• _YOUR ASSIGNMENT_: Using the records below, output the stretch that opens with the line containing "Designing a minibinder" and closes with the line containing "The target is", exactly and including both lines, with nothing more.

• _EXCERPTED RECORDS_:

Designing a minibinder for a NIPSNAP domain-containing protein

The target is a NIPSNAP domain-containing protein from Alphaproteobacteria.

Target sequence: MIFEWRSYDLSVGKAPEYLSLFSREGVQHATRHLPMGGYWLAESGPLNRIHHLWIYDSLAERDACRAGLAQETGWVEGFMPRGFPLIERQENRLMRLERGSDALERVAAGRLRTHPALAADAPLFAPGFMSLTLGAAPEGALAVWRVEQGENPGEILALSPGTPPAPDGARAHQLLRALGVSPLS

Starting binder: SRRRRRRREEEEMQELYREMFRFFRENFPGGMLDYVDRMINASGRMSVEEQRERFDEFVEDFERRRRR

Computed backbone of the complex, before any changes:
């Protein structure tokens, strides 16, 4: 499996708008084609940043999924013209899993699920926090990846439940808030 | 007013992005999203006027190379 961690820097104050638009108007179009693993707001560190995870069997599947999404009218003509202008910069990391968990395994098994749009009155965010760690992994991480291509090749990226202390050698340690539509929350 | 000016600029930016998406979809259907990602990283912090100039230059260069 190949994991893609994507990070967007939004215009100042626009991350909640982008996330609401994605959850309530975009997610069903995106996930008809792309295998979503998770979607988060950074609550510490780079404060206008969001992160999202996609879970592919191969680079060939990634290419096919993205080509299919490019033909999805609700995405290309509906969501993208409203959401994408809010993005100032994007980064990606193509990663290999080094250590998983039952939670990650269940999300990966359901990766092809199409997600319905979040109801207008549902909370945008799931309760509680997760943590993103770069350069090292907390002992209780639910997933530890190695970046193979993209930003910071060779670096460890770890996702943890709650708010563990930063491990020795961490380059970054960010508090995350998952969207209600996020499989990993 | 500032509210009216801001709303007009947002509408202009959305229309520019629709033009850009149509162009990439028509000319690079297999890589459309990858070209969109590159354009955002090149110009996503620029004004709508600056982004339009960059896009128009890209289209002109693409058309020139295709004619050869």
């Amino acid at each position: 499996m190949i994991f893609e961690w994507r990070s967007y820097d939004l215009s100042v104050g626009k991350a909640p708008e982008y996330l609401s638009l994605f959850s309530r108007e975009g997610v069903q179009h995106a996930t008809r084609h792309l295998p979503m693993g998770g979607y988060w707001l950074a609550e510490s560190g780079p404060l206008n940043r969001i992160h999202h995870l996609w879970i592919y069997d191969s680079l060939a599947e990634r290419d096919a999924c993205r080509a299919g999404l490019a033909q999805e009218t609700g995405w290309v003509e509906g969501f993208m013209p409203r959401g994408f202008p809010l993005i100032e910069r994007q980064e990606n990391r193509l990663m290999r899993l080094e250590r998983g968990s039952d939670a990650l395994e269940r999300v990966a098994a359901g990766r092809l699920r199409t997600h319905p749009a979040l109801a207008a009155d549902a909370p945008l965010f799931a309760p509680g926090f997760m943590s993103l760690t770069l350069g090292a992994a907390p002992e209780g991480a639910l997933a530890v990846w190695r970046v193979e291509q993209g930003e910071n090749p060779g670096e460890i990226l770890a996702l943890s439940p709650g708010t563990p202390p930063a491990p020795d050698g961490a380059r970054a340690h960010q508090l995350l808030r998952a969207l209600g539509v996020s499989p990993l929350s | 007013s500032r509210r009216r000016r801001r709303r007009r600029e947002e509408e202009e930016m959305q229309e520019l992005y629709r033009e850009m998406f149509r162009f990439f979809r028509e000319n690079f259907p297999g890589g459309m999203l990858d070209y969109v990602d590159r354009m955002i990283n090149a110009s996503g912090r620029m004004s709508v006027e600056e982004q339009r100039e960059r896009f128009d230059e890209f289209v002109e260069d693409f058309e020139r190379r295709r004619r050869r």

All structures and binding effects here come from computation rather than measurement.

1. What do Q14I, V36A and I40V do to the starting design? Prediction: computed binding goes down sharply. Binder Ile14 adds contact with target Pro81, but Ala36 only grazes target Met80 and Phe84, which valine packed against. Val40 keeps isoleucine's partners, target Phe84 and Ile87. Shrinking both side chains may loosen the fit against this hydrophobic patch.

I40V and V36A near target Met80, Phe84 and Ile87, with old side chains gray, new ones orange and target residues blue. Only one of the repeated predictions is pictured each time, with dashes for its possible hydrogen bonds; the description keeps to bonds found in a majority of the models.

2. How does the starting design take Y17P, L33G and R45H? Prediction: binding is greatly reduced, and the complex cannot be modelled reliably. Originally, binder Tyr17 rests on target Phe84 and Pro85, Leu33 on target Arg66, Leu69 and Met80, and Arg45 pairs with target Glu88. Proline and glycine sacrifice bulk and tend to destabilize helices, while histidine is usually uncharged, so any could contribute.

---

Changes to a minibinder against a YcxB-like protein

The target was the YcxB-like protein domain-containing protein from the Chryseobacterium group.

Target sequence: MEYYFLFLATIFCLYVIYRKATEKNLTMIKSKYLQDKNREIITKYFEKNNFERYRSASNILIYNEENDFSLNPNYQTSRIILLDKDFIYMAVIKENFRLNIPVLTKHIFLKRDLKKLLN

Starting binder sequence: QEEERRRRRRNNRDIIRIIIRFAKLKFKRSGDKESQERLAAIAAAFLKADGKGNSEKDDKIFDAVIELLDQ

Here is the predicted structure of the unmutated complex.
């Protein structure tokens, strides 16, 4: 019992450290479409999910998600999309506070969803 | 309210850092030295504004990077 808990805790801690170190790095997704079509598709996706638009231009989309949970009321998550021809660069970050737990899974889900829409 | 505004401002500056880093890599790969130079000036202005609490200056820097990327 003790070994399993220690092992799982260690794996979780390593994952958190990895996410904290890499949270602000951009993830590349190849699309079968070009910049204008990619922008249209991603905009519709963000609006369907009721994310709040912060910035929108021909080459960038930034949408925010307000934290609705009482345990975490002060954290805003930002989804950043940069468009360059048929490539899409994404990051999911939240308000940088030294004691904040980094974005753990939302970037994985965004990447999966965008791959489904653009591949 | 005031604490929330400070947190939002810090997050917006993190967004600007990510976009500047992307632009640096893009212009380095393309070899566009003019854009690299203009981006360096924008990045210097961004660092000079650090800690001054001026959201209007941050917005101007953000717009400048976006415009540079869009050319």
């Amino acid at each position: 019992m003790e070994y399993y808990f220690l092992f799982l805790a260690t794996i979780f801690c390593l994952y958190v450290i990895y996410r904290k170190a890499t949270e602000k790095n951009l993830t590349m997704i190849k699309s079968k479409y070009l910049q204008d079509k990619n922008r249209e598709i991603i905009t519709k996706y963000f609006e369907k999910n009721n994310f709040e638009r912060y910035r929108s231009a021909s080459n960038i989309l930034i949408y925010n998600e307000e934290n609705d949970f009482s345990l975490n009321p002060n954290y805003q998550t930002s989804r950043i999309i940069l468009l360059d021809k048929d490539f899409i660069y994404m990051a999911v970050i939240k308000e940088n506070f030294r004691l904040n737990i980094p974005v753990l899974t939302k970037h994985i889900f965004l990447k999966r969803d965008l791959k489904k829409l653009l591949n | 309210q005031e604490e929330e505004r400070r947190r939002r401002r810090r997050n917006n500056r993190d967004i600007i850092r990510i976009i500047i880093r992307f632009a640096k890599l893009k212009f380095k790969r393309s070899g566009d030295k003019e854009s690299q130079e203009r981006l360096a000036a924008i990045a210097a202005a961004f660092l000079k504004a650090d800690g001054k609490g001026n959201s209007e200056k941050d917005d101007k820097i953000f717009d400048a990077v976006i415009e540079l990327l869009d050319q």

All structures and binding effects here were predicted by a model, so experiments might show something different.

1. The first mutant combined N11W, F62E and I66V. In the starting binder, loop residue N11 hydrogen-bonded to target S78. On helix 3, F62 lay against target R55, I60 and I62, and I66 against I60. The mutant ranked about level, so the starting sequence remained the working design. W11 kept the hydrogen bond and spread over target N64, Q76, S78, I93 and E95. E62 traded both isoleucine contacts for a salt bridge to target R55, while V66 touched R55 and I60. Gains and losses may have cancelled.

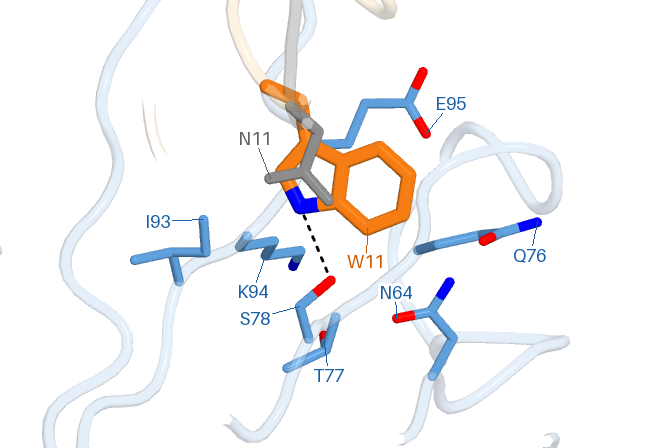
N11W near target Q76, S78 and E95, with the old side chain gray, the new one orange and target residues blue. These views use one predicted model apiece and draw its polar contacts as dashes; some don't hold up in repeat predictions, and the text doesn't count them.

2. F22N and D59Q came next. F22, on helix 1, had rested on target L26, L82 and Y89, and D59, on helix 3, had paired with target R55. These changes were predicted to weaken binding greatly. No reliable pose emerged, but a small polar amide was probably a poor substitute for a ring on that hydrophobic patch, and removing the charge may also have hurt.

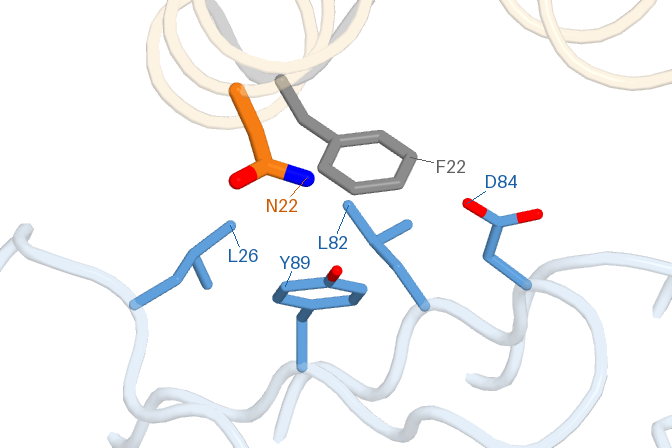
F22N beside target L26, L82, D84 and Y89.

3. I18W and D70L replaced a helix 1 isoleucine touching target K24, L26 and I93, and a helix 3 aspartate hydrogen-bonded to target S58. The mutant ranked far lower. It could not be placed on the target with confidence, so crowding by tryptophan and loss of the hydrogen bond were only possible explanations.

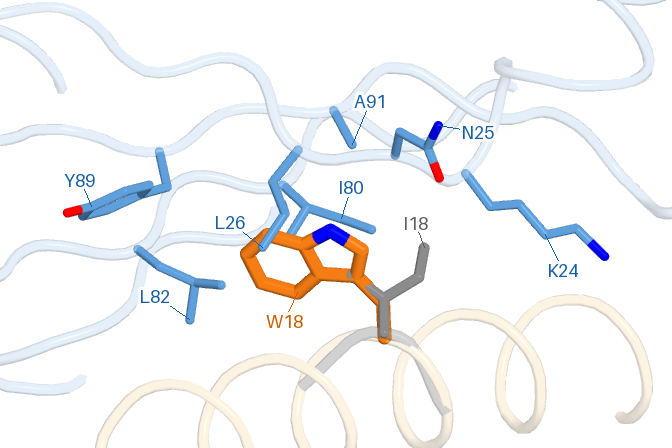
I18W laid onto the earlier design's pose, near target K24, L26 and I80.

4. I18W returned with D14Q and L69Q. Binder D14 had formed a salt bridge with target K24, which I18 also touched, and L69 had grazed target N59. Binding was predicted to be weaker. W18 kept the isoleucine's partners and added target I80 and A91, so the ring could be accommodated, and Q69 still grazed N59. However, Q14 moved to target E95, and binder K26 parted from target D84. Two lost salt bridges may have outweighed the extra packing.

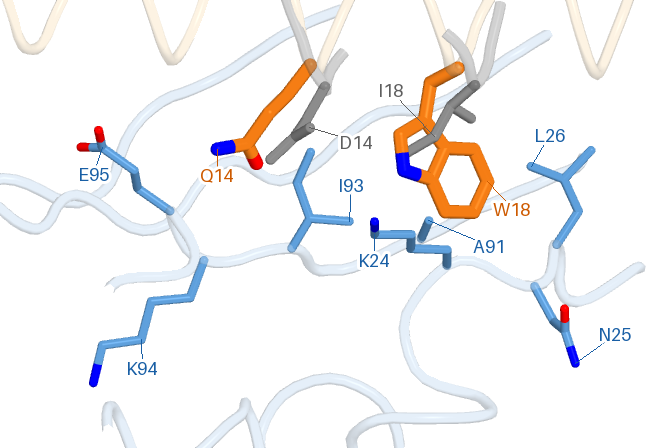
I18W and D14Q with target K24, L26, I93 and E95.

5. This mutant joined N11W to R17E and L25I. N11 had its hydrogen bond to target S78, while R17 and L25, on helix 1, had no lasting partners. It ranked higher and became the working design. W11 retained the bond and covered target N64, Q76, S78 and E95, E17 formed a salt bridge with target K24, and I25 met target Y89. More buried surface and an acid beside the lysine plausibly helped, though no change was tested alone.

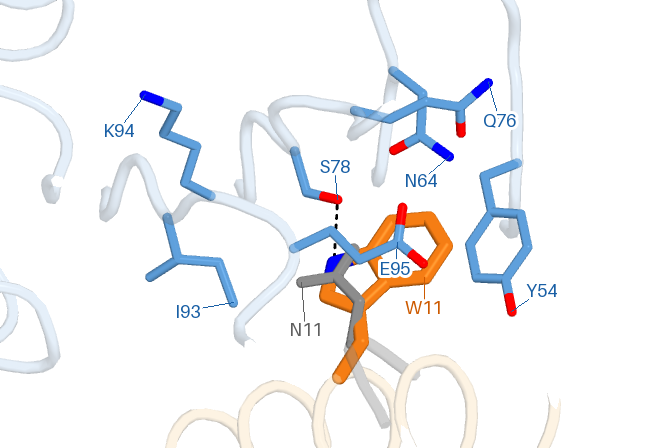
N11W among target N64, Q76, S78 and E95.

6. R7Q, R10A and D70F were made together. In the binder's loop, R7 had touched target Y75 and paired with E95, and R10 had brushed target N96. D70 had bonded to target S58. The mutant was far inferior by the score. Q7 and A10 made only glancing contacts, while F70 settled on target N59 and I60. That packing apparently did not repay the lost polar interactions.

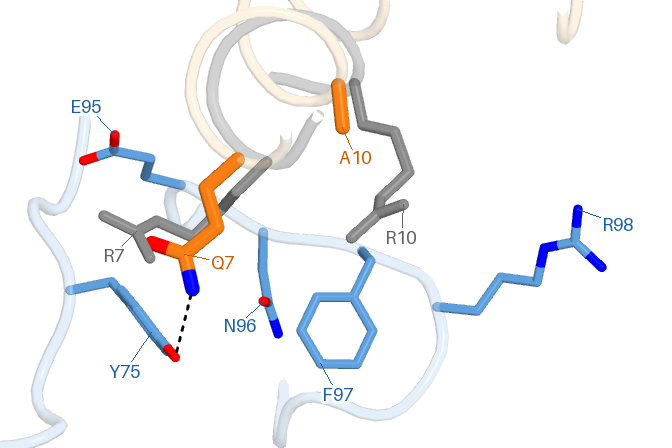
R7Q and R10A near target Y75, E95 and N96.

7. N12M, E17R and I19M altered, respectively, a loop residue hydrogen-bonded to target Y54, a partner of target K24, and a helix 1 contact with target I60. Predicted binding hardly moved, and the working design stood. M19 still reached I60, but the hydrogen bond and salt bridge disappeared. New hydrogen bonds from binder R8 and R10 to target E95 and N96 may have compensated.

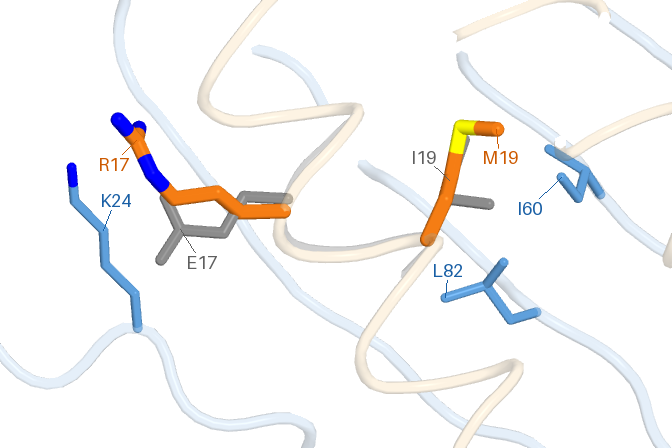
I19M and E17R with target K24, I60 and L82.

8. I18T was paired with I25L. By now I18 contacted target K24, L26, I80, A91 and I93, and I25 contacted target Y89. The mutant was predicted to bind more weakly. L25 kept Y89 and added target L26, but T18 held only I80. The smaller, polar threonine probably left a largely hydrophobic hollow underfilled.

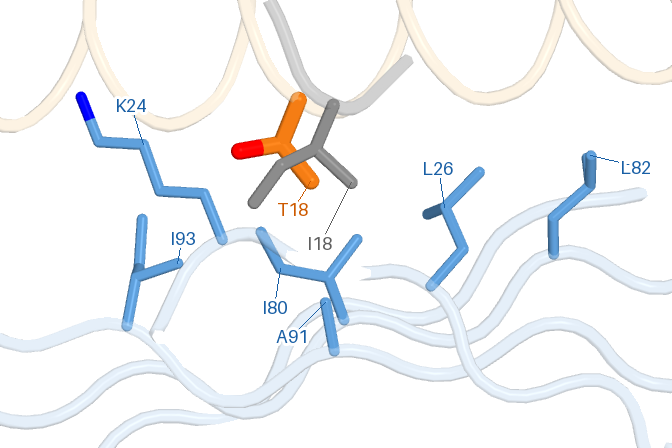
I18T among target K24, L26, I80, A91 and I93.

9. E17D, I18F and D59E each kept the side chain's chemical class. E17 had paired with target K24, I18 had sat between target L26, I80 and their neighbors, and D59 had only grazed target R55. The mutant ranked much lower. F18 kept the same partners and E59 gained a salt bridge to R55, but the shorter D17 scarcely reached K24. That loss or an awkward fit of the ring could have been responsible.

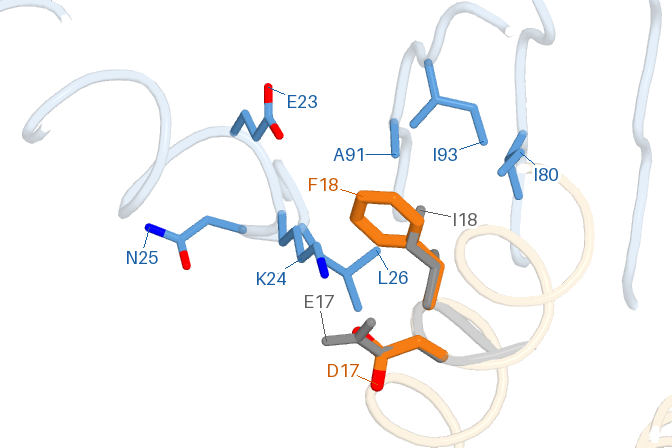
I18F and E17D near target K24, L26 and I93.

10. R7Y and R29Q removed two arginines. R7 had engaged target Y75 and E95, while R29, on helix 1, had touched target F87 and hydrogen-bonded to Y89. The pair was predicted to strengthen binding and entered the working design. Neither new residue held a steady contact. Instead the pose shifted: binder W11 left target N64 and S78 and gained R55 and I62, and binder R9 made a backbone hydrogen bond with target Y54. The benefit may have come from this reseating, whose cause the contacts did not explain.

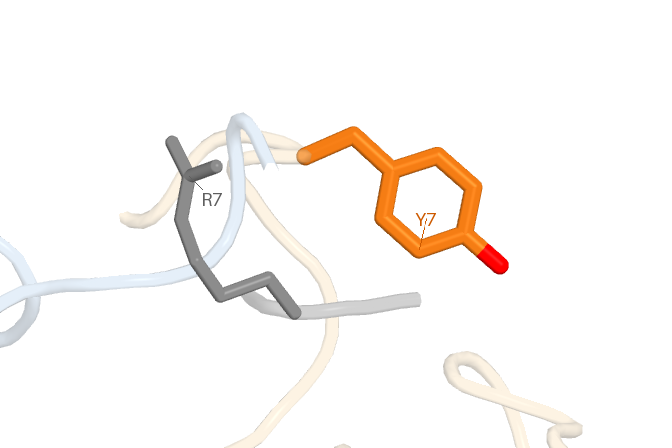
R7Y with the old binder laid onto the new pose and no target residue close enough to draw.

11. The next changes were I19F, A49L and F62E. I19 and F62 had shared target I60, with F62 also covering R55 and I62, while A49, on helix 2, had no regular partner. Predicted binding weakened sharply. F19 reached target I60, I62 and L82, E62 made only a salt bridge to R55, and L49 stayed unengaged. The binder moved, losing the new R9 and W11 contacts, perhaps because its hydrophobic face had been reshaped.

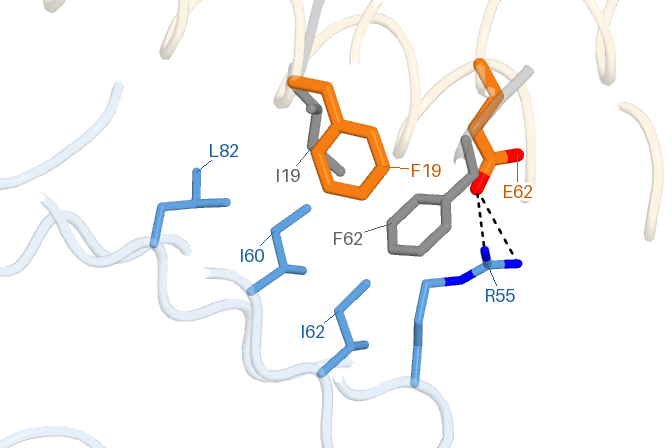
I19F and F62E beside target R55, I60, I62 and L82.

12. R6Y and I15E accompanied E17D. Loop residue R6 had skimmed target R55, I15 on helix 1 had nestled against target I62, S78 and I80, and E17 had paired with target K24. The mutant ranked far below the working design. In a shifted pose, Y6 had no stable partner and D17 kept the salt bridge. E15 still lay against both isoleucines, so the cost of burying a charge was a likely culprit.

• _COMPLETED EXERCISE_:
Designing a minibinder for a NIPSNAP domain-containing protein

The target is a NIPSNAP domain-containing protein from Alphaproteobacteria.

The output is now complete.